Afrianto dan Liviawati, 1989. Beberapa Metode Budidaya Ikan. Penerbit Kanisius. Yogyakarta.

Dahuri, R, Rais, J., Ginting, S.P., Sitepu, M.J., 1996. Pengelolaan Sumberdaya Wilayah Pesisir dan Lautan Secara Terpadu. PT. Pradnya Paramitha. Jakarta.

Gossary, Benny. 2002. Skripsi Komposisi Jenis Fitoplankton Berbahaya di Sekitar Pelabuhan Soekarno Hatta. Universitas Hasanuddin. Makassar.

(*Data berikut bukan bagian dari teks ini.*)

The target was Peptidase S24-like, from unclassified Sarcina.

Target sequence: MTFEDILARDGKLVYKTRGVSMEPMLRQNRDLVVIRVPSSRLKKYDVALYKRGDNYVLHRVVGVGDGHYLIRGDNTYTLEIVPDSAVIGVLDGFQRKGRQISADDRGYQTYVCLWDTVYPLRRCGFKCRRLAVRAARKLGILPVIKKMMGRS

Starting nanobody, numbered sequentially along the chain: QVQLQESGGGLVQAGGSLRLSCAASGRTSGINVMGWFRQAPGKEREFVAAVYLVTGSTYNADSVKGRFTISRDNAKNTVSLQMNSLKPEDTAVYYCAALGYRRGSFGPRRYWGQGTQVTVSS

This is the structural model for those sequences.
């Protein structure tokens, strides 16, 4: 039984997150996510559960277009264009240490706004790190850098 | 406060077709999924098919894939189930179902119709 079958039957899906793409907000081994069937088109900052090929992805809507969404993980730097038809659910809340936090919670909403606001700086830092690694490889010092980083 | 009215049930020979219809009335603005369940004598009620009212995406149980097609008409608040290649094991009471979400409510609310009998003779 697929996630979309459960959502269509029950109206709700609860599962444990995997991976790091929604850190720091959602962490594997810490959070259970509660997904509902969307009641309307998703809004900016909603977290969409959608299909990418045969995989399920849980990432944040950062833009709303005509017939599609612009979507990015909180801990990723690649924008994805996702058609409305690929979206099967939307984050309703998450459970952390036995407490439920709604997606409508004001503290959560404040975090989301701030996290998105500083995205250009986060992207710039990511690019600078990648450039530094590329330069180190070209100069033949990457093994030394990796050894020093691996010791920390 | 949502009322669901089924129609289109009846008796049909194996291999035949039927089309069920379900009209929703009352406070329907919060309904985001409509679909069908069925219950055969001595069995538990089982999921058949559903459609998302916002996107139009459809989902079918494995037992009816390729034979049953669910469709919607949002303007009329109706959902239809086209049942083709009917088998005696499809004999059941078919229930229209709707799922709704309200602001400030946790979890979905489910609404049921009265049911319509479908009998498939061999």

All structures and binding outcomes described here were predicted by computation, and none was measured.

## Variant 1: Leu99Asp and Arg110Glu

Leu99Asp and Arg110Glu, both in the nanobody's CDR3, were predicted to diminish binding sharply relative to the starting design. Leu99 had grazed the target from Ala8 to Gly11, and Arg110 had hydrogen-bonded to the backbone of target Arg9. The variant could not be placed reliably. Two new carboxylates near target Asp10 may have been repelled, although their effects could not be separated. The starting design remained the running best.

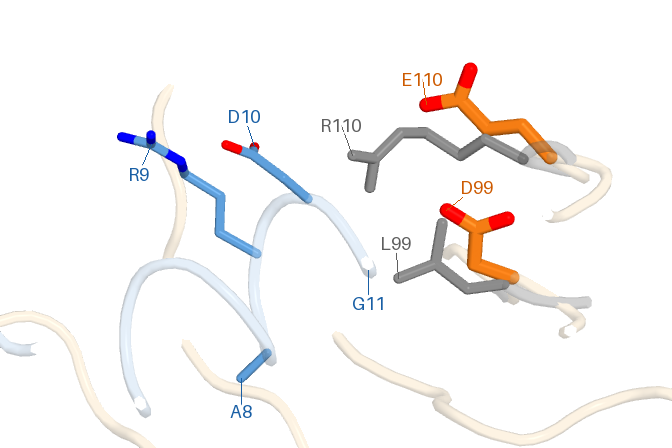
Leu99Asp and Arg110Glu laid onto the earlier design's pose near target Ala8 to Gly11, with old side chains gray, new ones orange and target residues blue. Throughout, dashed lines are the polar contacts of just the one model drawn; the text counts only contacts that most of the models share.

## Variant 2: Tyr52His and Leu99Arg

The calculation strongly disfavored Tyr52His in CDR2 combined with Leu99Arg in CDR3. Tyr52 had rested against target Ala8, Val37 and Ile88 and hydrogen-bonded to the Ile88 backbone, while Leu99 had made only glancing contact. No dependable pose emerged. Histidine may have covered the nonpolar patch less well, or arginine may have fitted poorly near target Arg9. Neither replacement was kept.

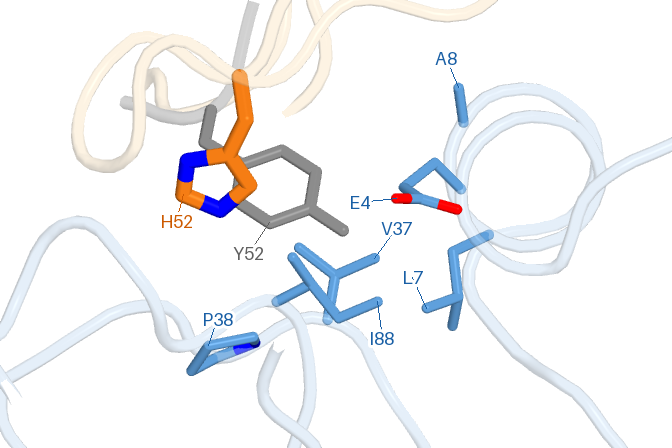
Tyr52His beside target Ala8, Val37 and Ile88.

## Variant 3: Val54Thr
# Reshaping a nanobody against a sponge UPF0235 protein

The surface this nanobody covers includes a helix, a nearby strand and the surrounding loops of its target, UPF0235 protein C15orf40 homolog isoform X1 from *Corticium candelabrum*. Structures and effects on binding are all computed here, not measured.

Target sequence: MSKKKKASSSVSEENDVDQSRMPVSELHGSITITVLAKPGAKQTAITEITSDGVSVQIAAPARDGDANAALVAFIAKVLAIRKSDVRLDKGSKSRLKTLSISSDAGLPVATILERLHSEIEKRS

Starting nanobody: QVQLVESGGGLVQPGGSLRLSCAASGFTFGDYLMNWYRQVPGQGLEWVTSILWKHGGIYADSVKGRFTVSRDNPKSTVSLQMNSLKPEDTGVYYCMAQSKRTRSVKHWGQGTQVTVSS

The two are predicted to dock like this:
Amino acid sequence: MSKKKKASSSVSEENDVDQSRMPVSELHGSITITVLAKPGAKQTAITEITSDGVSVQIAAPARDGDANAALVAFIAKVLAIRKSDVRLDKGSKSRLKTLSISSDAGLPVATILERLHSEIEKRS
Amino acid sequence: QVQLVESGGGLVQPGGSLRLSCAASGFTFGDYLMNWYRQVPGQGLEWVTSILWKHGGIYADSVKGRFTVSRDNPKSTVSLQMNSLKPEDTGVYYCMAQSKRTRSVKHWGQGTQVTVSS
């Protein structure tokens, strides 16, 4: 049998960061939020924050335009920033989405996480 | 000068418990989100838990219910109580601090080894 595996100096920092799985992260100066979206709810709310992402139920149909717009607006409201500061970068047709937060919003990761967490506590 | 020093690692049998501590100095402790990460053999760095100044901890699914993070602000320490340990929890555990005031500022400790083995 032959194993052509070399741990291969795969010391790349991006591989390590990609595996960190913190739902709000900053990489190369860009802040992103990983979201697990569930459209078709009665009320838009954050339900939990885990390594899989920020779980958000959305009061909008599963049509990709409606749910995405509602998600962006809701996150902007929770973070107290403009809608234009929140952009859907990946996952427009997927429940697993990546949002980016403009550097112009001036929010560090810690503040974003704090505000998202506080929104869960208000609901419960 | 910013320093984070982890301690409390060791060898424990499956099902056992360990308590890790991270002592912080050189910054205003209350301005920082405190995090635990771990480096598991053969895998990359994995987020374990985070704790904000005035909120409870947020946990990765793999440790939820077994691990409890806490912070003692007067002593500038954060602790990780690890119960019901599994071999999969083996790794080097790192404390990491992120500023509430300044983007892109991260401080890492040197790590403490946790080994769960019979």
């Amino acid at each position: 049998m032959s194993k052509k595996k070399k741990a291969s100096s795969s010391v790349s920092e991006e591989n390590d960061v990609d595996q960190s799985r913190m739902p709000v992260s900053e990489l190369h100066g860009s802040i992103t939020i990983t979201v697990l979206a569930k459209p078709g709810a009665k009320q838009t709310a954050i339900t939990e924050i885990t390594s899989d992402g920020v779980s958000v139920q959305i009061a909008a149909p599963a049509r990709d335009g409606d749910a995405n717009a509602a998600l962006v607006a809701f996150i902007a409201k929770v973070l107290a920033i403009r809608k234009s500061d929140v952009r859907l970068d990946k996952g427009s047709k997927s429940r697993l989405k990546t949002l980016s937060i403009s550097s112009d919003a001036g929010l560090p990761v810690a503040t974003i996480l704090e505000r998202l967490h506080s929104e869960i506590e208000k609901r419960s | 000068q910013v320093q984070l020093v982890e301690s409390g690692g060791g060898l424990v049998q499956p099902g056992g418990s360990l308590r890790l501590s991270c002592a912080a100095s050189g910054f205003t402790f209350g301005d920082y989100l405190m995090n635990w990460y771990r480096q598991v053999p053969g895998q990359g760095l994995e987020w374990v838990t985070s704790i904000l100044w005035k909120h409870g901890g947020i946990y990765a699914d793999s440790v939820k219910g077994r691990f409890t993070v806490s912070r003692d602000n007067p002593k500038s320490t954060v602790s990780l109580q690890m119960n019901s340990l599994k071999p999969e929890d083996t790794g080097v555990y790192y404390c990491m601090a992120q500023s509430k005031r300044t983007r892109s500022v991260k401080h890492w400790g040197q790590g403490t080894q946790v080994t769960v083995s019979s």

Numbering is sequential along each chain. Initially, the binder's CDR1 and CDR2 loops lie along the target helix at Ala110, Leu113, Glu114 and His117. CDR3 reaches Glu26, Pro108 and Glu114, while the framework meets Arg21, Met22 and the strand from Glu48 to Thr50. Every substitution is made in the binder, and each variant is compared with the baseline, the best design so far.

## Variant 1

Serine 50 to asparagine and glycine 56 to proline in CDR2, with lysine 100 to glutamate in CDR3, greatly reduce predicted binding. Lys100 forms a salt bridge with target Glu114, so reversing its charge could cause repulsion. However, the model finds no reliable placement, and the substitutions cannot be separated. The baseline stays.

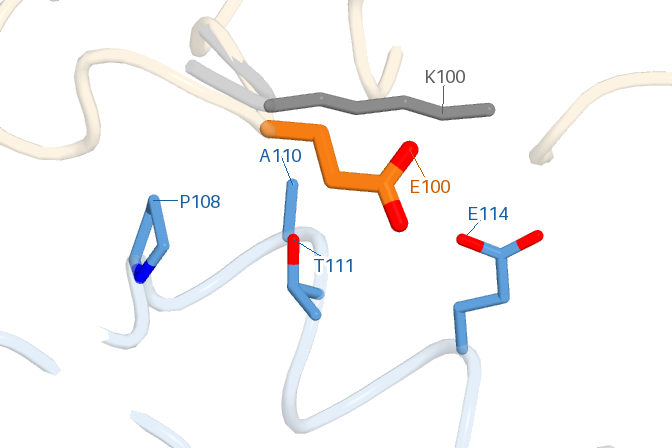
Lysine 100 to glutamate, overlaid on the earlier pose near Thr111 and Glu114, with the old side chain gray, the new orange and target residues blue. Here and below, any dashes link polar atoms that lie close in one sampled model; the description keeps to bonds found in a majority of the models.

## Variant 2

Hutabarat, S. dan Stewart M. Evans, 1984. Pengantar Oseanografi. Universitas Indonesia Press. Jakarta.

Hutabarat, Sahala dan Evans. 2000. Pengantar Oseanografi. Penerbit Universitas Indonesia. Jakarta.

James W. Nybakken, 1992. Biologi Laut Suatu Pendekatan Ekologi, Djambatan, Jakarta

Kramadibrata, S., 1985. Perencanaan Pelabuhan. Ganesa Exact. Bandung.

Nontji, A., 1987. Laut Nusantara. Djambatan. Jakarta.

Sulistijo, Atmadja, A. Kadi, Rachmaniar, 1996. Pengenalan Jenis-jenis Rumput Laut Indonesia. Puslitbang Oseanologi-LIPI. Jakarta.

Triatmojo, Bambang. 1999. Tehnik Pantai. Universitas Gajah Mada. Yogyakarta.